Exercise:
Go through the material line by line and copy each one with the word "beside".

Given records:

———

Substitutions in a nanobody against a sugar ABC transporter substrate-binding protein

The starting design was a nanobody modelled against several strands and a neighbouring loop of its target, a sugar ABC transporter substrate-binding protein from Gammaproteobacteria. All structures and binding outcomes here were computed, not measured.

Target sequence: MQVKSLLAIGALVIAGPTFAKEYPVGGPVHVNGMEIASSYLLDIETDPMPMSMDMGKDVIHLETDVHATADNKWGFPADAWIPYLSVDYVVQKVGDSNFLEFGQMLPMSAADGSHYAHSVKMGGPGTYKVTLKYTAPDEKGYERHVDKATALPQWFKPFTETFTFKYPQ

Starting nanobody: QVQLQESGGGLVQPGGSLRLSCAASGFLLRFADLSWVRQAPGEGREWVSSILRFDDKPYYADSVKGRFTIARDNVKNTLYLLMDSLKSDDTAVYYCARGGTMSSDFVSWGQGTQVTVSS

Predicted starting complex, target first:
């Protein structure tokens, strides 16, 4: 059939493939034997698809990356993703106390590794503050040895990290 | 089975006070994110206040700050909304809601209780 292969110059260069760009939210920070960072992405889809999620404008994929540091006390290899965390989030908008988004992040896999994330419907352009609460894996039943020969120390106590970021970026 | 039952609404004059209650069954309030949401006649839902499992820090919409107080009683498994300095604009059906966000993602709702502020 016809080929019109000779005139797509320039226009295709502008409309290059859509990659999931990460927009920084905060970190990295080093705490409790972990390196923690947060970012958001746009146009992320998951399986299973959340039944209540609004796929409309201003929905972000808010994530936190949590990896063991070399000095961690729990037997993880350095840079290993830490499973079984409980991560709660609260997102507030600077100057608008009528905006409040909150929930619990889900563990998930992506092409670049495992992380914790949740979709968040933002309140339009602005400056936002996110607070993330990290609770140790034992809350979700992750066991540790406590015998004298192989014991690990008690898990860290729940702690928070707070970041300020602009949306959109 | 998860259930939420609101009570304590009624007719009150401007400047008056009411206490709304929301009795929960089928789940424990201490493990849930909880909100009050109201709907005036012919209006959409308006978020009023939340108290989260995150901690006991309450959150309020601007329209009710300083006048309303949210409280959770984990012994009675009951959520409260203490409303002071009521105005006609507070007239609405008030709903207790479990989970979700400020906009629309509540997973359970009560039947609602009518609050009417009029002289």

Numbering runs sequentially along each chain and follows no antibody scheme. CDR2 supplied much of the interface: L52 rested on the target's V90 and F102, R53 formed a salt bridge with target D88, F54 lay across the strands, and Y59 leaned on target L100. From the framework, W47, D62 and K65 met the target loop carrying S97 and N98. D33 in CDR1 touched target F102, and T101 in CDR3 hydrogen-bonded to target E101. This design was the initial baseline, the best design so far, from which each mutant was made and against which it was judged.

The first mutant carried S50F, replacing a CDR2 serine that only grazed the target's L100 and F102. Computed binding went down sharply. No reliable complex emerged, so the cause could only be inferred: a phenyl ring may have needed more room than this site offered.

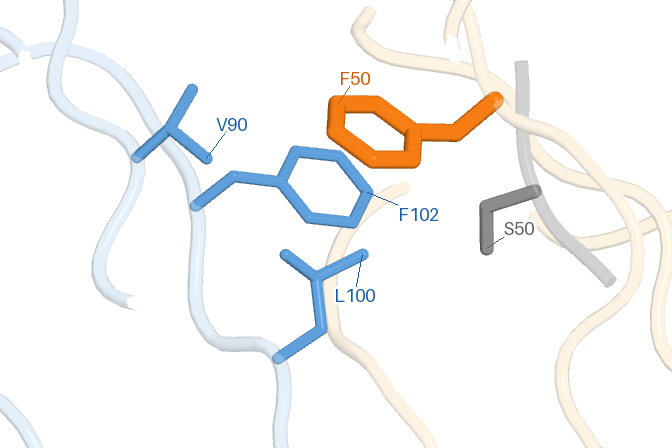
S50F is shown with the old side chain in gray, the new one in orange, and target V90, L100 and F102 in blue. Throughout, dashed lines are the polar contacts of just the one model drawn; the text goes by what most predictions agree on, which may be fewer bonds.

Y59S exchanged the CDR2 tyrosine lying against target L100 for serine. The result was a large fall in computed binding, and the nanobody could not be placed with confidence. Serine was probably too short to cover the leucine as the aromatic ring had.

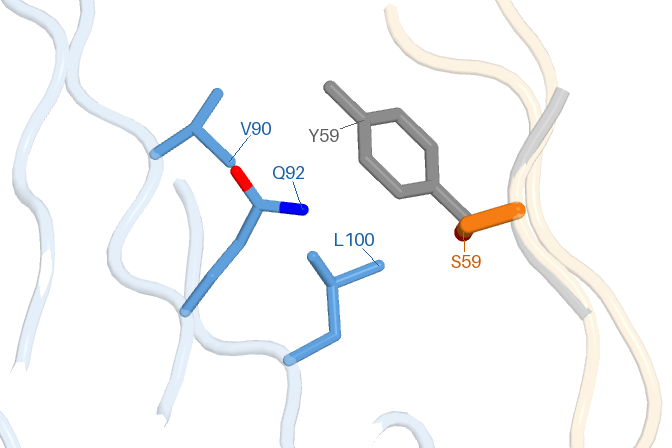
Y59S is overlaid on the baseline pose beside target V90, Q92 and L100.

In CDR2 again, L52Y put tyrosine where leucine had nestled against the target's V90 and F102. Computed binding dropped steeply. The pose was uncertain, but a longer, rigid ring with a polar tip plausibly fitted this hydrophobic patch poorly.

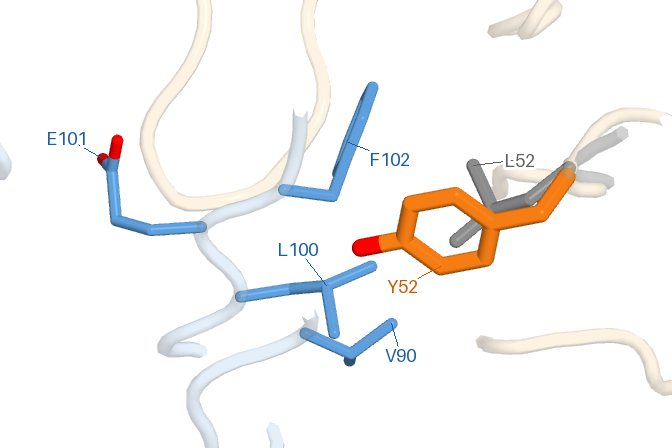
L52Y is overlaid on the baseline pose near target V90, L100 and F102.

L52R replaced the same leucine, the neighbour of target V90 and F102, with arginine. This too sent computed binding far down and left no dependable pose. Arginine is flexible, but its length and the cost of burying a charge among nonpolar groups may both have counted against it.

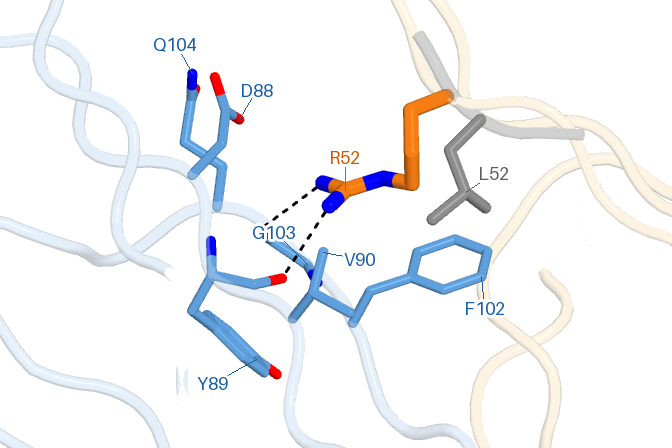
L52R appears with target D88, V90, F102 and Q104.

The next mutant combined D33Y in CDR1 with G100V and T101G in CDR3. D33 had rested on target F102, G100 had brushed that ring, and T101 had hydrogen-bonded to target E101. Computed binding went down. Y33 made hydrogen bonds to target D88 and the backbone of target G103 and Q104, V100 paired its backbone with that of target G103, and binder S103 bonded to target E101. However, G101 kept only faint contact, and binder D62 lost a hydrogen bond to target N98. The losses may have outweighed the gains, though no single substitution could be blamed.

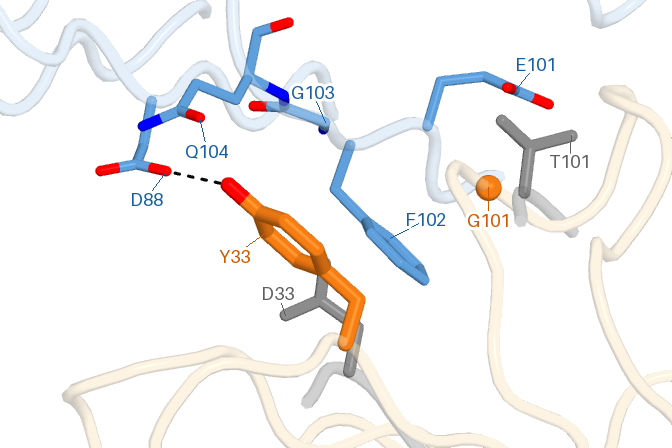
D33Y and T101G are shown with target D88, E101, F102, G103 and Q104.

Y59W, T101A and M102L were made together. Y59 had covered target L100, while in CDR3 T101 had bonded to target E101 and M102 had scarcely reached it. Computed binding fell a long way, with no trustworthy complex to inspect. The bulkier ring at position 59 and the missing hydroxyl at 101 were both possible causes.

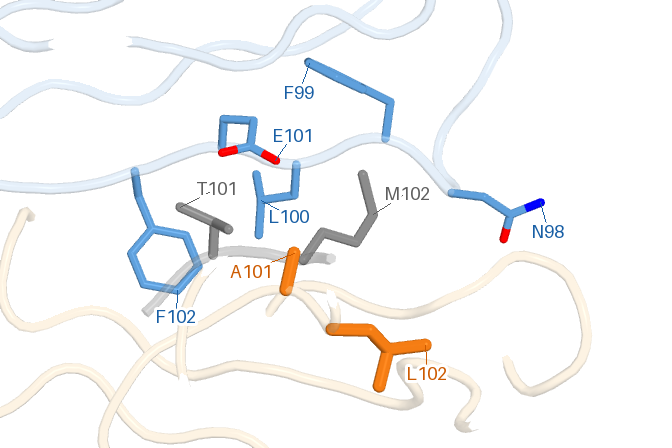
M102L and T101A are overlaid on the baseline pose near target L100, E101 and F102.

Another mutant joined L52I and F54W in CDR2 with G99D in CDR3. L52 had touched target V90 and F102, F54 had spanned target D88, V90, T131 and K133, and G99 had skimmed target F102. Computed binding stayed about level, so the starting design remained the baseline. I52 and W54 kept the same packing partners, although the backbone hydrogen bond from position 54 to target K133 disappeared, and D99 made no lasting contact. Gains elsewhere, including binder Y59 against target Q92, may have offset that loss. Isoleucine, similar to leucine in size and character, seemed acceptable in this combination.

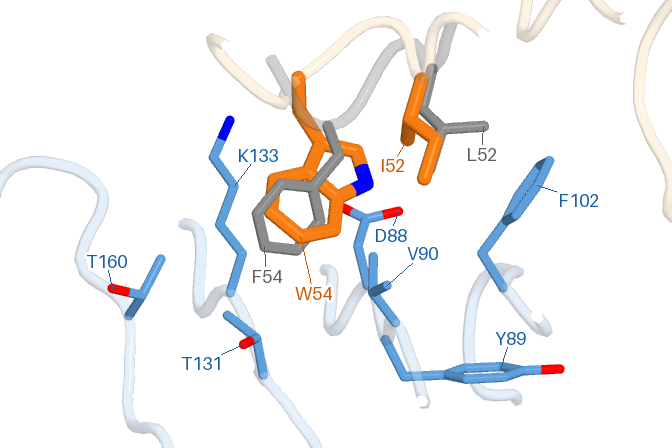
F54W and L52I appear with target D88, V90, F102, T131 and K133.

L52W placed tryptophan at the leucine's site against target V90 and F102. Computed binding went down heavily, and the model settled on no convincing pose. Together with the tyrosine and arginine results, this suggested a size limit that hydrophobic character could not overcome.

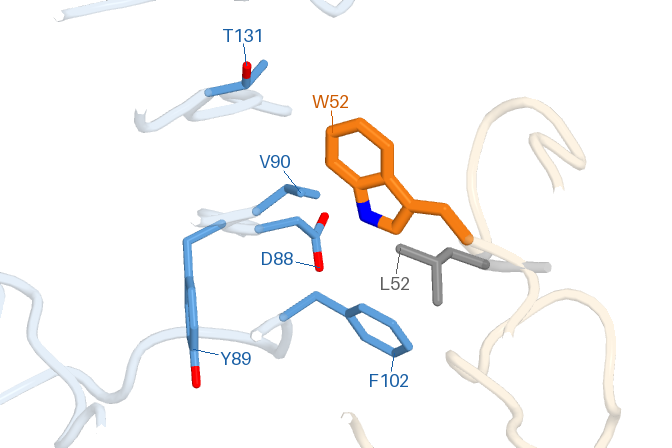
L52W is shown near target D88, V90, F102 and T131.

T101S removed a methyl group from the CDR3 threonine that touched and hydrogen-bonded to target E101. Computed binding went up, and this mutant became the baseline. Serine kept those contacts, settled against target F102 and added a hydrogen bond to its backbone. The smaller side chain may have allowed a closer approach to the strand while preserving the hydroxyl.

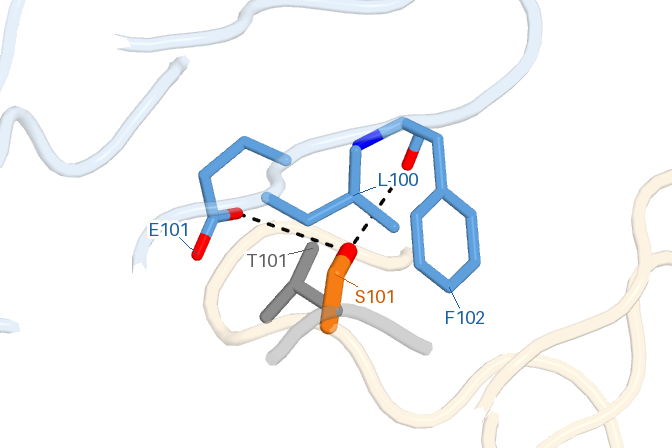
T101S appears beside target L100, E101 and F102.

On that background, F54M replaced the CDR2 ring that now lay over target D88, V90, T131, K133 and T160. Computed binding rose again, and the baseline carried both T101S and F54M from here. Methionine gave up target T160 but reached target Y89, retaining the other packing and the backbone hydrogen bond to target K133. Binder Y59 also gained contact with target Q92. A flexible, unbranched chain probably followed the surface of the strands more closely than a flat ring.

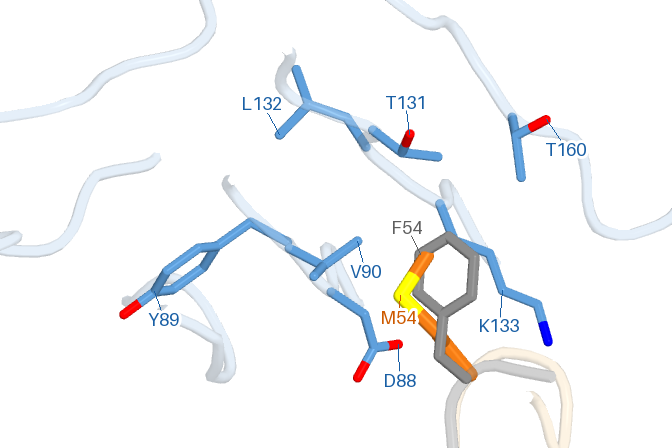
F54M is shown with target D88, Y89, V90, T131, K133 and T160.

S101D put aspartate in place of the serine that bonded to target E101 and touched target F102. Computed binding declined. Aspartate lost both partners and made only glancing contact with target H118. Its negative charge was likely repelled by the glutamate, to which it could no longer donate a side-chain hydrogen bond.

———

The completed task:
Y59S is overlaid on the baseline pose beside target V90, Q92 and L100.
T101S appears beside target L100, E101 and F102.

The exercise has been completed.